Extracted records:
Start of Block
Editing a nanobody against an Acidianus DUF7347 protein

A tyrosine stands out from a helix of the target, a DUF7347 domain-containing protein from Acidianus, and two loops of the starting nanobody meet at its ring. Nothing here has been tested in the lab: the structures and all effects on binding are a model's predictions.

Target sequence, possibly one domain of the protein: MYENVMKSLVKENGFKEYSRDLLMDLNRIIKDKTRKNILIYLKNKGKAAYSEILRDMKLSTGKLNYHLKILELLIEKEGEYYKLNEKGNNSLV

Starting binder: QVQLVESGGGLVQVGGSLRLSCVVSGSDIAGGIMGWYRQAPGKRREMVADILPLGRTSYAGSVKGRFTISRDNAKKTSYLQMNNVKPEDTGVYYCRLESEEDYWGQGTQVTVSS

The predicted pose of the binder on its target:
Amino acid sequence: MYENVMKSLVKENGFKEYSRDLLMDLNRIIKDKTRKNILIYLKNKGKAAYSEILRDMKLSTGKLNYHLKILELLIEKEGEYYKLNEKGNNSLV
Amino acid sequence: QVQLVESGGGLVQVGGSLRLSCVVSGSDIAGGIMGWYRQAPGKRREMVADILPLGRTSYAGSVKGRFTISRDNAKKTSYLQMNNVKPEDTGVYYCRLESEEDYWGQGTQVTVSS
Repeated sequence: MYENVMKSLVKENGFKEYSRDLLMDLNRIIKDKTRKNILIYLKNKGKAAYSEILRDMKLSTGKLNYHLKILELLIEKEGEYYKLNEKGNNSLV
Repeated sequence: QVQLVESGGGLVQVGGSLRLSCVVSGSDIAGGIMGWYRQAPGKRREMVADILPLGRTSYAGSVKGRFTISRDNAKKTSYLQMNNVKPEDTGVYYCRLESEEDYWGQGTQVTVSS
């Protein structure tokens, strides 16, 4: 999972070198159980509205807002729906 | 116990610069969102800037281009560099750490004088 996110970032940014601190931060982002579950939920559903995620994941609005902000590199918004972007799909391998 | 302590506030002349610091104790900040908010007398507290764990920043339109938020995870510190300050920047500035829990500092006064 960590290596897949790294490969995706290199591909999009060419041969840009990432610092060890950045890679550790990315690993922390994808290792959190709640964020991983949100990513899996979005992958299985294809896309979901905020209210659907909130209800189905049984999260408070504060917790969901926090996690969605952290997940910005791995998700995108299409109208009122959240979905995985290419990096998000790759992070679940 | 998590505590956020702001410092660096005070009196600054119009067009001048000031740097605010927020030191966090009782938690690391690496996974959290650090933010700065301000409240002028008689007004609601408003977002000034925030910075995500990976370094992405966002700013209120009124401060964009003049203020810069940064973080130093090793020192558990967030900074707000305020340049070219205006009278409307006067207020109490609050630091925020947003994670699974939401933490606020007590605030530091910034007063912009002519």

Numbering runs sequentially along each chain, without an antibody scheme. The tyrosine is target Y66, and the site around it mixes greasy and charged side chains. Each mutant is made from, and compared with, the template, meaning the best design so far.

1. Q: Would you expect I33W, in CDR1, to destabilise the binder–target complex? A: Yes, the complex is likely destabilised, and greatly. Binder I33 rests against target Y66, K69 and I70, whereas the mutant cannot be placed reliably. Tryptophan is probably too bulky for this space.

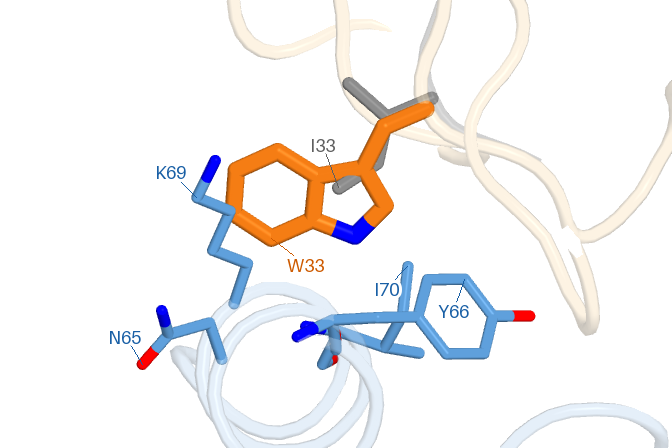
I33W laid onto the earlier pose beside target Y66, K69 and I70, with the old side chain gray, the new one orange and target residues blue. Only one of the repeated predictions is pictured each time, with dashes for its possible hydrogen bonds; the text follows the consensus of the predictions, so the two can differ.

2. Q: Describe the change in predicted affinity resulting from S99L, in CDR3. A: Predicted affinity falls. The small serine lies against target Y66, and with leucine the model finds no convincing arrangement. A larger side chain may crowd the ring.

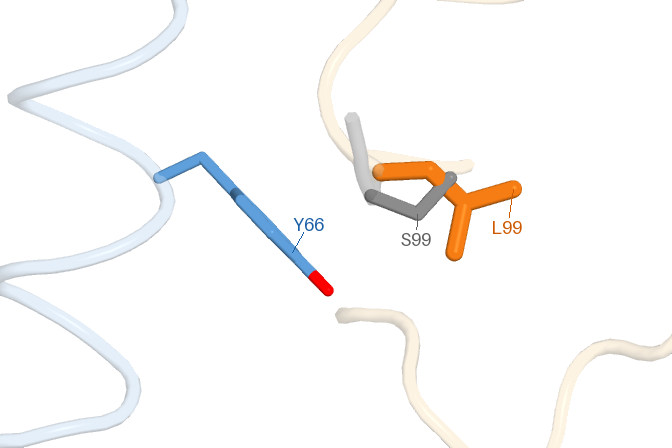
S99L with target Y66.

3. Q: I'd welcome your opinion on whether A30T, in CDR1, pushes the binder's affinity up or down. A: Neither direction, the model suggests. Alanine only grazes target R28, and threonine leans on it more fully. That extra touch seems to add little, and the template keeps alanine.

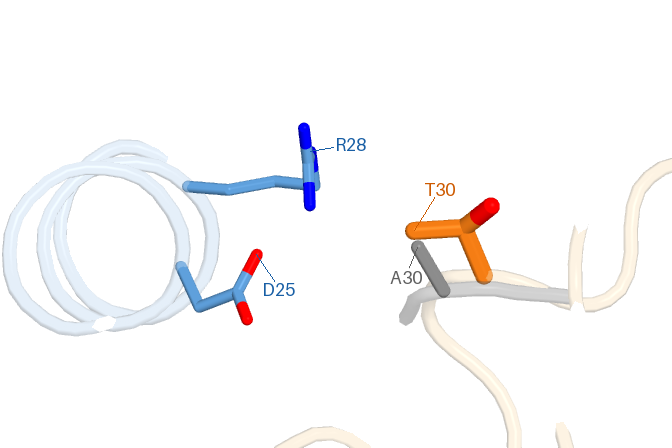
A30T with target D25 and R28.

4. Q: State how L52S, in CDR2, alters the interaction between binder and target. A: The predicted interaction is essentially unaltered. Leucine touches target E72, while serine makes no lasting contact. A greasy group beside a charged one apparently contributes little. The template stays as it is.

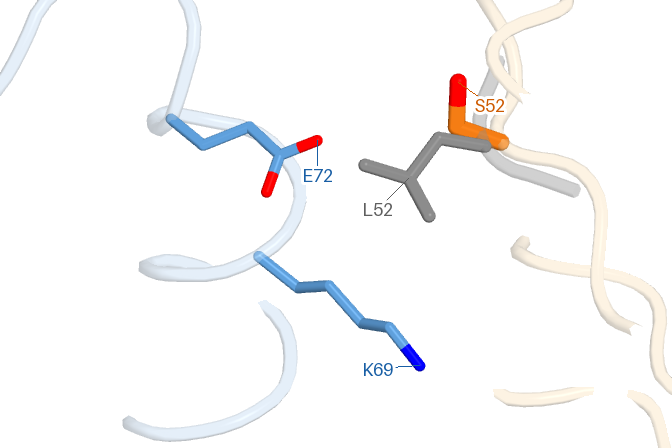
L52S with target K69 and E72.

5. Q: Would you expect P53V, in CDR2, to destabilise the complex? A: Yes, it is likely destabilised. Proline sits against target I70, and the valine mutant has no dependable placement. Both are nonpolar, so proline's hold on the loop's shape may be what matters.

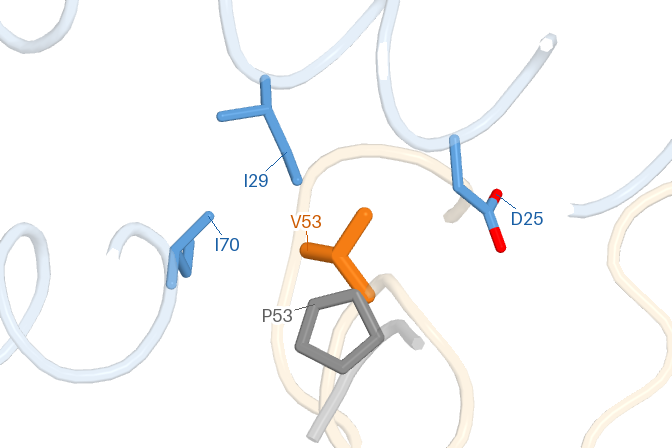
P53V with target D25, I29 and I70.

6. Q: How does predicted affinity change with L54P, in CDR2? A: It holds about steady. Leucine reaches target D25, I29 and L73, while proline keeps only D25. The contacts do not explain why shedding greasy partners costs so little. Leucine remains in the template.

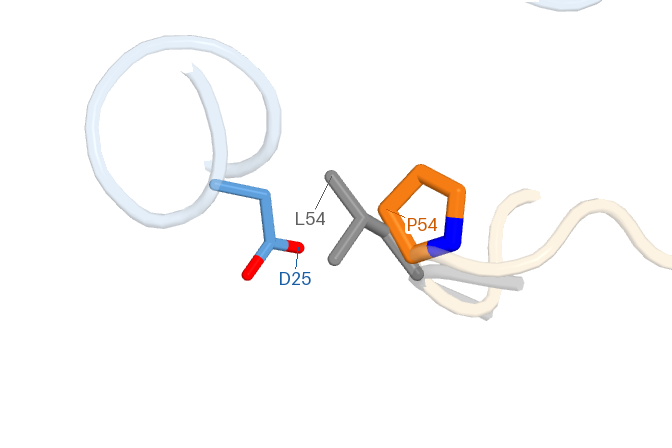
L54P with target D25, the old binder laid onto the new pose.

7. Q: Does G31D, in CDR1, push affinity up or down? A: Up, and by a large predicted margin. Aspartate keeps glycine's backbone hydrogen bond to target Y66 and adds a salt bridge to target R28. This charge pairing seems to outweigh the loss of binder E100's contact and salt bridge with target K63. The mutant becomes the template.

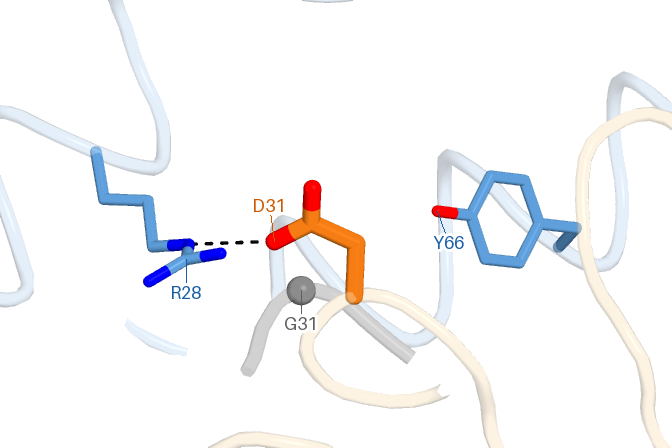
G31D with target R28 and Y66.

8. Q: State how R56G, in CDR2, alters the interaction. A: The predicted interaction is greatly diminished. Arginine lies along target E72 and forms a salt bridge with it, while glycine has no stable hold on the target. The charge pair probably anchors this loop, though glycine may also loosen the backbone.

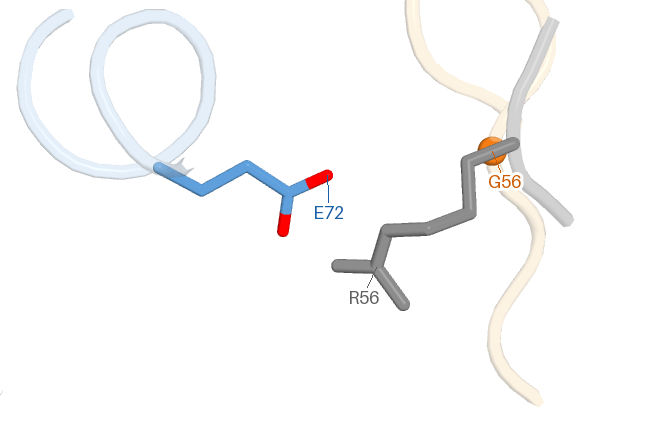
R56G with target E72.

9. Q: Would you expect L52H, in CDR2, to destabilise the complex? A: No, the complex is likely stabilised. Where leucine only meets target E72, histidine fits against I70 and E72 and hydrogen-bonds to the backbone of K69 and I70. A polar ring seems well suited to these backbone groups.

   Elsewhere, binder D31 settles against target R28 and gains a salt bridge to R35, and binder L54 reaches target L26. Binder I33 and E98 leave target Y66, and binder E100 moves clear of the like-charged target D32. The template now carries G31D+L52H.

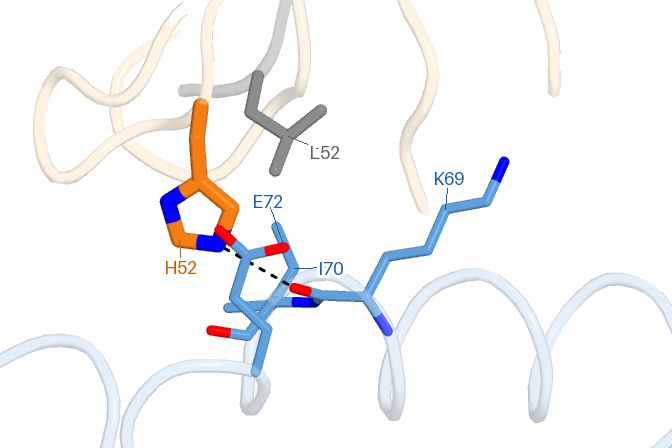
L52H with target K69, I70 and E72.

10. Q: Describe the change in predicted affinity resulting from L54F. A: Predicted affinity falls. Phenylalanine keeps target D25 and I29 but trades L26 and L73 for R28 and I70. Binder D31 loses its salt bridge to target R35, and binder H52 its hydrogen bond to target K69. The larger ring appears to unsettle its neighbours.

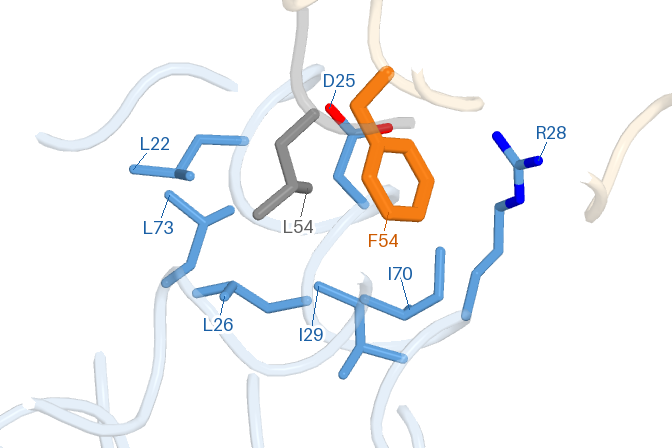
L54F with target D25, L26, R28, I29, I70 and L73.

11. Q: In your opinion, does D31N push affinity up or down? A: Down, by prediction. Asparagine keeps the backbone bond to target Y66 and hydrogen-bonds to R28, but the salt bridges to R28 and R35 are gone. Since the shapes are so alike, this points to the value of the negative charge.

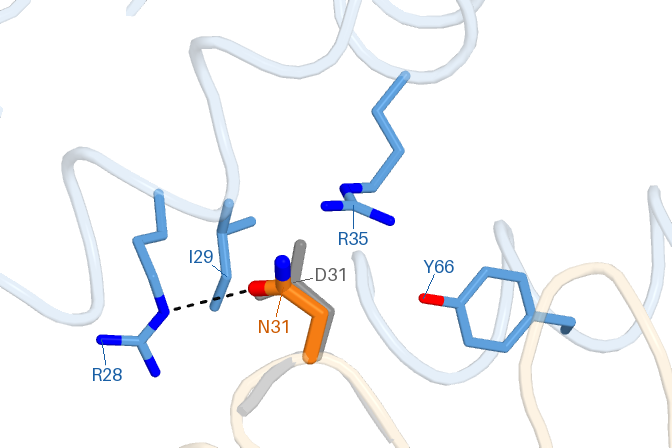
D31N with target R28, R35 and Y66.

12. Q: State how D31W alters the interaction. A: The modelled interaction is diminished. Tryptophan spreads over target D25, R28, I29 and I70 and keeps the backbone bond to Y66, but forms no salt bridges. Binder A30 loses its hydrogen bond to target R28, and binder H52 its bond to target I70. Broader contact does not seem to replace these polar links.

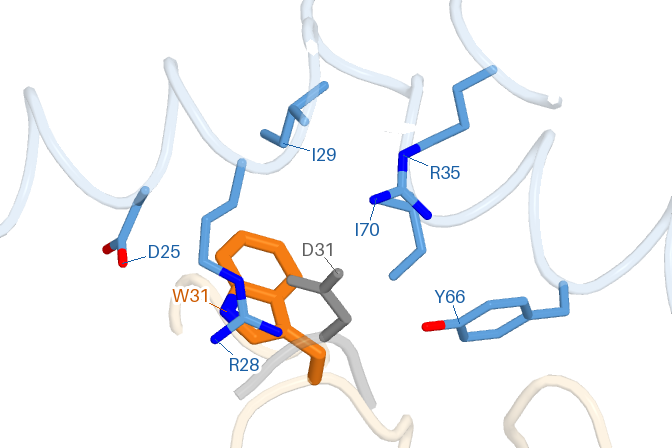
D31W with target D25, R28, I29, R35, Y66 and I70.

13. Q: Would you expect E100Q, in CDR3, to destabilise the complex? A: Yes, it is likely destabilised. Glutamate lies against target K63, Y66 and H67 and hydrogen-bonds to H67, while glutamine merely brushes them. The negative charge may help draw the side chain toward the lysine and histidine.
End of Block
Exercise aim:
Leave out the pictures, and retype exactly the lines from the one containing "11. Q: In your" through the final line of the data.

Task answer:
11. Q: In your opinion, does D31N push affinity up or down? A: Down, by prediction. Asparagine keeps the backbone bond to target Y66 and hydrogen-bonds to R28, but the salt bridges to R28 and R35 are gone. Since the shapes are so alike, this points to the value of the negative charge.

D31N with target R28, R35 and Y66.

12. Q: State how D31W alters the interaction. A: The modelled interaction is diminished. Tryptophan spreads over target D25, R28, I29 and I70 and keeps the backbone bond to Y66, but forms no salt bridges. Binder A30 loses its hydrogen bond to target R28, and binder H52 its bond to target I70. Broader contact does not seem to replace these polar links.

D31W with target D25, R28, I29, R35, Y66 and I70.

13. Q: Would you expect E100Q, in CDR3, to destabilise the complex? A: Yes, it is likely destabilised. Glutamate lies against target K63, Y66 and H67 and hydrogen-bonds to H67, while glutamine merely brushes them. The negative charge may help draw the side chain toward the lysine and histidine.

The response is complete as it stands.